DATA UNDER STUDY:
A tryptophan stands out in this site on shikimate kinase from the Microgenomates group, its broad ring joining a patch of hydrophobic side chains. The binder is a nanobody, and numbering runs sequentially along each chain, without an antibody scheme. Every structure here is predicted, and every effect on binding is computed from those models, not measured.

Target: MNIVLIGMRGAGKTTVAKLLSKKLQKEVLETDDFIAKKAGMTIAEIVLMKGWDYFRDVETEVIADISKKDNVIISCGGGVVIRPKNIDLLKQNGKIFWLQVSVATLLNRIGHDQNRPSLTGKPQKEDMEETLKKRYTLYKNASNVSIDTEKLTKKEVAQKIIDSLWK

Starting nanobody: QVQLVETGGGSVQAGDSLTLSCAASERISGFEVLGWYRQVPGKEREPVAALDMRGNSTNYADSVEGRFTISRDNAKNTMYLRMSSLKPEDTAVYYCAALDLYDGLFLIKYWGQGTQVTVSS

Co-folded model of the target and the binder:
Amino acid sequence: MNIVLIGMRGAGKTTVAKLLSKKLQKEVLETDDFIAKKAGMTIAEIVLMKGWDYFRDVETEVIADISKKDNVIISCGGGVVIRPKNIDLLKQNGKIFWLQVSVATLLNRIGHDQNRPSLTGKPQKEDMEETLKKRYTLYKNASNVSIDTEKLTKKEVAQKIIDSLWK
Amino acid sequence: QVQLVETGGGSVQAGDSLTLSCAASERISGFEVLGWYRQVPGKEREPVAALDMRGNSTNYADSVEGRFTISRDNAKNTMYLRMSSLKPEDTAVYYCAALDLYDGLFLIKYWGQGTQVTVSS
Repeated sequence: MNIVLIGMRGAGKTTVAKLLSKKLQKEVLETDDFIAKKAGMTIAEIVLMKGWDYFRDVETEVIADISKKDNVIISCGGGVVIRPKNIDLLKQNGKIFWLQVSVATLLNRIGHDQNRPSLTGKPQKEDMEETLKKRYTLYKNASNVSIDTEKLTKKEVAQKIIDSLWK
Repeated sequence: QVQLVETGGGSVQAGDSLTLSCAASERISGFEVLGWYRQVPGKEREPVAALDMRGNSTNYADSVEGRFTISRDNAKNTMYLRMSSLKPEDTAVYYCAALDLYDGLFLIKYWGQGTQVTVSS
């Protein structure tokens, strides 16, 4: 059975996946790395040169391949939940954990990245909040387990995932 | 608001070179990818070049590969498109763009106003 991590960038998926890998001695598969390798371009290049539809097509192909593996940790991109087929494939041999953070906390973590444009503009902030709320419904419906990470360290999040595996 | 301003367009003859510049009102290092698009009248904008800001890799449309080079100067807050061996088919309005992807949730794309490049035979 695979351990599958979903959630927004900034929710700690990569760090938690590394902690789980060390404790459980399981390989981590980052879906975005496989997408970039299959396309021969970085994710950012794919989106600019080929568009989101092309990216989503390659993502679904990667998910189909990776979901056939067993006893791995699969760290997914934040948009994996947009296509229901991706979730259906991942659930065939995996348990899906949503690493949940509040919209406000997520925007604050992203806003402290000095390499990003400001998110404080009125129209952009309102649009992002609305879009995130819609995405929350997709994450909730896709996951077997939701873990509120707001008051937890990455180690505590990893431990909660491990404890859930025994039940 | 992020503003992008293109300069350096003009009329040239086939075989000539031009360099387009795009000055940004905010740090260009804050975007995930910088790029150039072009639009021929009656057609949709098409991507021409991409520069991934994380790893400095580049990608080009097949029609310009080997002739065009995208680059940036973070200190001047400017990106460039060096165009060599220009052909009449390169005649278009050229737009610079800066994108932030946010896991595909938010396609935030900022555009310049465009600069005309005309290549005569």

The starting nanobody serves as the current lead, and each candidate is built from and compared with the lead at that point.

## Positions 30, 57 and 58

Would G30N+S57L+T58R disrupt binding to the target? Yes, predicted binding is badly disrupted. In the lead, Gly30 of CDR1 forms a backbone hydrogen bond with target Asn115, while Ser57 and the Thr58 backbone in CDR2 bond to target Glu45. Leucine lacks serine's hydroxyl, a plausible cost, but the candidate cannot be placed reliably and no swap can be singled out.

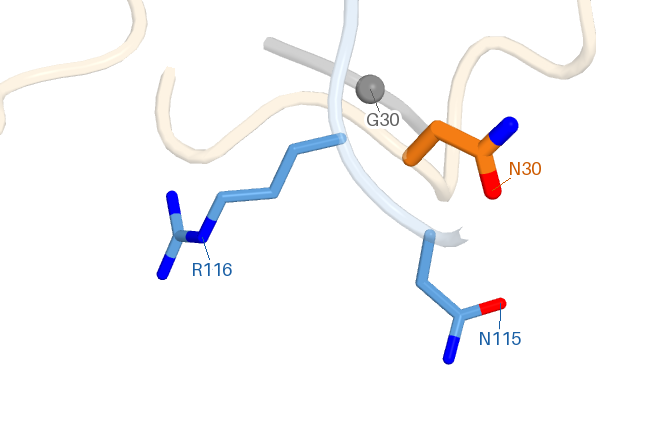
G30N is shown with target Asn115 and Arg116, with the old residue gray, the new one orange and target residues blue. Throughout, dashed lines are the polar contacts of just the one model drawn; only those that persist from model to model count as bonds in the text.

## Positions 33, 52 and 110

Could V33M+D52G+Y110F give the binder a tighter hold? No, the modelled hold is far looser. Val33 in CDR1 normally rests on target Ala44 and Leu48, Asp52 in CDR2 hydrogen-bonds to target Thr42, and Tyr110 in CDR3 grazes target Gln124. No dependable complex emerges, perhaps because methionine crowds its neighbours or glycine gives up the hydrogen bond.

WORK REQUEST:
Without including any picture, copy the listing above exactly and in full.

REPLY:
A tryptophan stands out in this site on shikimate kinase from the Microgenomates group, its broad ring joining a patch of hydrophobic side chains. The binder is a nanobody, and numbering runs sequentially along each chain, without an antibody scheme. Every structure here is predicted, and every effect on binding is computed from those models, not measured.

Target: MNIVLIGMRGAGKTTVAKLLSKKLQKEVLETDDFIAKKAGMTIAEIVLMKGWDYFRDVETEVIADISKKDNVIISCGGGVVIRPKNIDLLKQNGKIFWLQVSVATLLNRIGHDQNRPSLTGKPQKEDMEETLKKRYTLYKNASNVSIDTEKLTKKEVAQKIIDSLWK

Starting nanobody: QVQLVETGGGSVQAGDSLTLSCAASERISGFEVLGWYRQVPGKEREPVAALDMRGNSTNYADSVEGRFTISRDNAKNTMYLRMSSLKPEDTAVYYCAALDLYDGLFLIKYWGQGTQVTVSS

Co-folded model of the target and the binder:
Amino acid sequence: MNIVLIGMRGAGKTTVAKLLSKKLQKEVLETDDFIAKKAGMTIAEIVLMKGWDYFRDVETEVIADISKKDNVIISCGGGVVIRPKNIDLLKQNGKIFWLQVSVATLLNRIGHDQNRPSLTGKPQKEDMEETLKKRYTLYKNASNVSIDTEKLTKKEVAQKIIDSLWK
Amino acid sequence: QVQLVETGGGSVQAGDSLTLSCAASERISGFEVLGWYRQVPGKEREPVAALDMRGNSTNYADSVEGRFTISRDNAKNTMYLRMSSLKPEDTAVYYCAALDLYDGLFLIKYWGQGTQVTVSS
Repeated sequence: MNIVLIGMRGAGKTTVAKLLSKKLQKEVLETDDFIAKKAGMTIAEIVLMKGWDYFRDVETEVIADISKKDNVIISCGGGVVIRPKNIDLLKQNGKIFWLQVSVATLLNRIGHDQNRPSLTGKPQKEDMEETLKKRYTLYKNASNVSIDTEKLTKKEVAQKIIDSLWK
Repeated sequence: QVQLVETGGGSVQAGDSLTLSCAASERISGFEVLGWYRQVPGKEREPVAALDMRGNSTNYADSVEGRFTISRDNAKNTMYLRMSSLKPEDTAVYYCAALDLYDGLFLIKYWGQGTQVTVSS
């Protein structure tokens, strides 16, 4: 059975996946790395040169391949939940954990990245909040387990995932 | 608001070179990818070049590969498109763009106003 991590960038998926890998001695598969390798371009290049539809097509192909593996940790991109087929494939041999953070906390973590444009503009902030709320419904419906990470360290999040595996 | 301003367009003859510049009102290092698009009248904008800001890799449309080079100067807050061996088919309005992807949730794309490049035979 695979351990599958979903959630927004900034929710700690990569760090938690590394902690789980060390404790459980399981390989981590980052879906975005496989997408970039299959396309021969970085994710950012794919989106600019080929568009989101092309990216989503390659993502679904990667998910189909990776979901056939067993006893791995699969760290997914934040948009994996947009296509229901991706979730259906991942659930065939995996348990899906949503690493949940509040919209406000997520925007604050992203806003402290000095390499990003400001998110404080009125129209952009309102649009992002609305879009995130819609995405929350997709994450909730896709996951077997939701873990509120707001008051937890990455180690505590990893431990909660491990404890859930025994039940 | 992020503003992008293109300069350096003009009329040239086939075989000539031009360099387009795009000055940004905010740090260009804050975007995930910088790029150039072009639009021929009656057609949709098409991507021409991409520069991934994380790893400095580049990608080009097949029609310009080997002739065009995208680059940036973070200190001047400017990106460039060096165009060599220009052909009449390169005649278009050229737009610079800066994108932030946010896991595909938010396609935030900022555009310049465009600069005309005309290549005569």

The starting nanobody serves as the current lead, and each candidate is built from and compared with the lead at that point.

## Positions 30, 57 and 58

Would G30N+S57L+T58R disrupt binding to the target? Yes, predicted binding is badly disrupted. In the lead, Gly30 of CDR1 forms a backbone hydrogen bond with target Asn115, while Ser57 and the Thr58 backbone in CDR2 bond to target Glu45. Leucine lacks serine's hydroxyl, a plausible cost, but the candidate cannot be placed reliably and no swap can be singled out.

G30N is shown with target Asn115 and Arg116, with the old residue gray, the new one orange and target residues blue. Throughout, dashed lines are the polar contacts of just the one model drawn; only those that persist from model to model count as bonds in the text.

## Positions 33, 52 and 110

Could V33M+D52G+Y110F give the binder a tighter hold? No, the modelled hold is far looser. Val33 in CDR1 normally rests on target Ala44 and Leu48, Asp52 in CDR2 hydrogen-bonds to target Thr42, and Tyr110 in CDR3 grazes target Gln124. No dependable complex emerges, perhaps because methionine crowds its neighbours or glycine gives up the hydrogen bond.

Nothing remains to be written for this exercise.